-- Problem statement --
Return, from the listing below, every line that includes "binding".

-- Data under study --
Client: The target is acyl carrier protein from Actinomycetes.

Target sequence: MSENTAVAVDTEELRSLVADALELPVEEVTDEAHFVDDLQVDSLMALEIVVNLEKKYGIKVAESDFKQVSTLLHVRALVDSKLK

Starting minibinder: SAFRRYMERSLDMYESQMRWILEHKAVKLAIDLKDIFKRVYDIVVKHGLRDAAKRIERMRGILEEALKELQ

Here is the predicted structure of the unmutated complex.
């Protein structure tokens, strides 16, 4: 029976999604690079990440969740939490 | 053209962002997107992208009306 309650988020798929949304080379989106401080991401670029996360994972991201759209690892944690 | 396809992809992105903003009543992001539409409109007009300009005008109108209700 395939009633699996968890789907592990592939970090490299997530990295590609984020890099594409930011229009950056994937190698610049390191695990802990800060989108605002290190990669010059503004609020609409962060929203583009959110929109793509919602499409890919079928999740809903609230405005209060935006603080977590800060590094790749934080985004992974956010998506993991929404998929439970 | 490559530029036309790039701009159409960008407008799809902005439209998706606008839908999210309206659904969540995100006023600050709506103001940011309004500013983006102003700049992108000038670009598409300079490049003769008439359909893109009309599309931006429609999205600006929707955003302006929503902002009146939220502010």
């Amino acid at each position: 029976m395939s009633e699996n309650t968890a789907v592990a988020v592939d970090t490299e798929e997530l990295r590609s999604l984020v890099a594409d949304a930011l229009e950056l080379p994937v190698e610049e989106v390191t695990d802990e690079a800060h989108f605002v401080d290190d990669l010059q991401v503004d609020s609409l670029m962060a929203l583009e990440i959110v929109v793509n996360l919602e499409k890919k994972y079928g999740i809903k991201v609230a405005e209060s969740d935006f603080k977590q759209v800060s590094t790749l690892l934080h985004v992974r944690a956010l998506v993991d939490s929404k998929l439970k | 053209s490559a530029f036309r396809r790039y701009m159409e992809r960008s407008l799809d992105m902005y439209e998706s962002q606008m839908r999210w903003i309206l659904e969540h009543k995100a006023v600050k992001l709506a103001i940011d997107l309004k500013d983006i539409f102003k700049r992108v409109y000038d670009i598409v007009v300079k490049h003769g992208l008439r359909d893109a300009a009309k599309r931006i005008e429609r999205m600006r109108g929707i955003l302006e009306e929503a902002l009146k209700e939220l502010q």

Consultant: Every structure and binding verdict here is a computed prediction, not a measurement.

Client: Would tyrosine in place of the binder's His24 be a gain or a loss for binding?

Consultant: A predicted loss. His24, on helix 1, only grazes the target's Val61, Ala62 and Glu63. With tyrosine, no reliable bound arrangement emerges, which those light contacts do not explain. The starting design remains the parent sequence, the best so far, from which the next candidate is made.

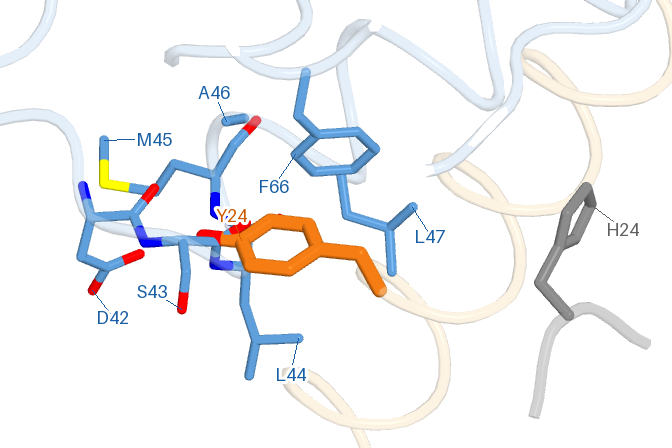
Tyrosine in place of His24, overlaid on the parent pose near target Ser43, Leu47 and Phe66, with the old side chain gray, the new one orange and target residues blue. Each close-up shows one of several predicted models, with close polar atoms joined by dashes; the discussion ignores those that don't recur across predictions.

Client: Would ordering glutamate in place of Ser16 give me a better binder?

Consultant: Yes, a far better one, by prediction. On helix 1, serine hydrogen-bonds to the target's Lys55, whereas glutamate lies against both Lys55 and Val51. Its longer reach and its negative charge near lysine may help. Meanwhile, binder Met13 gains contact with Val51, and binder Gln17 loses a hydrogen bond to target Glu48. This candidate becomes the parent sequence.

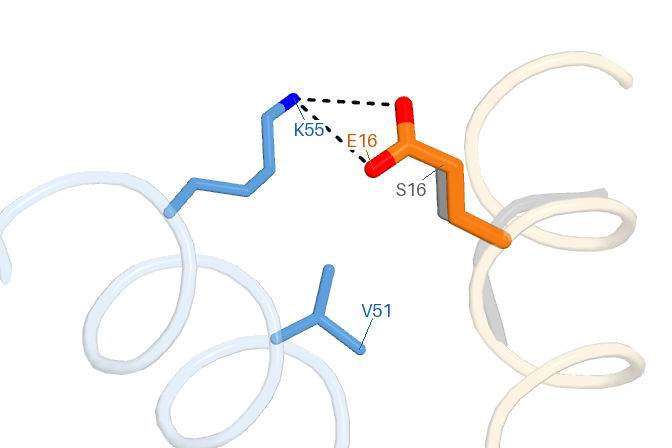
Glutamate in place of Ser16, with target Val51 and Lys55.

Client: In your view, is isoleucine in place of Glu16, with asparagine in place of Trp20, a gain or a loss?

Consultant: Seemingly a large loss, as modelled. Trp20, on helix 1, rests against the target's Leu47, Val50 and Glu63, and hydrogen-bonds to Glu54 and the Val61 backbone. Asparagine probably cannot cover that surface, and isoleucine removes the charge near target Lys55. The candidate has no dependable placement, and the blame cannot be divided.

-- Task result --
Consultant: Every structure and binding verdict here is a computed prediction, not a measurement.
Client: Would tyrosine in place of the binder's His24 be a gain or a loss for binding?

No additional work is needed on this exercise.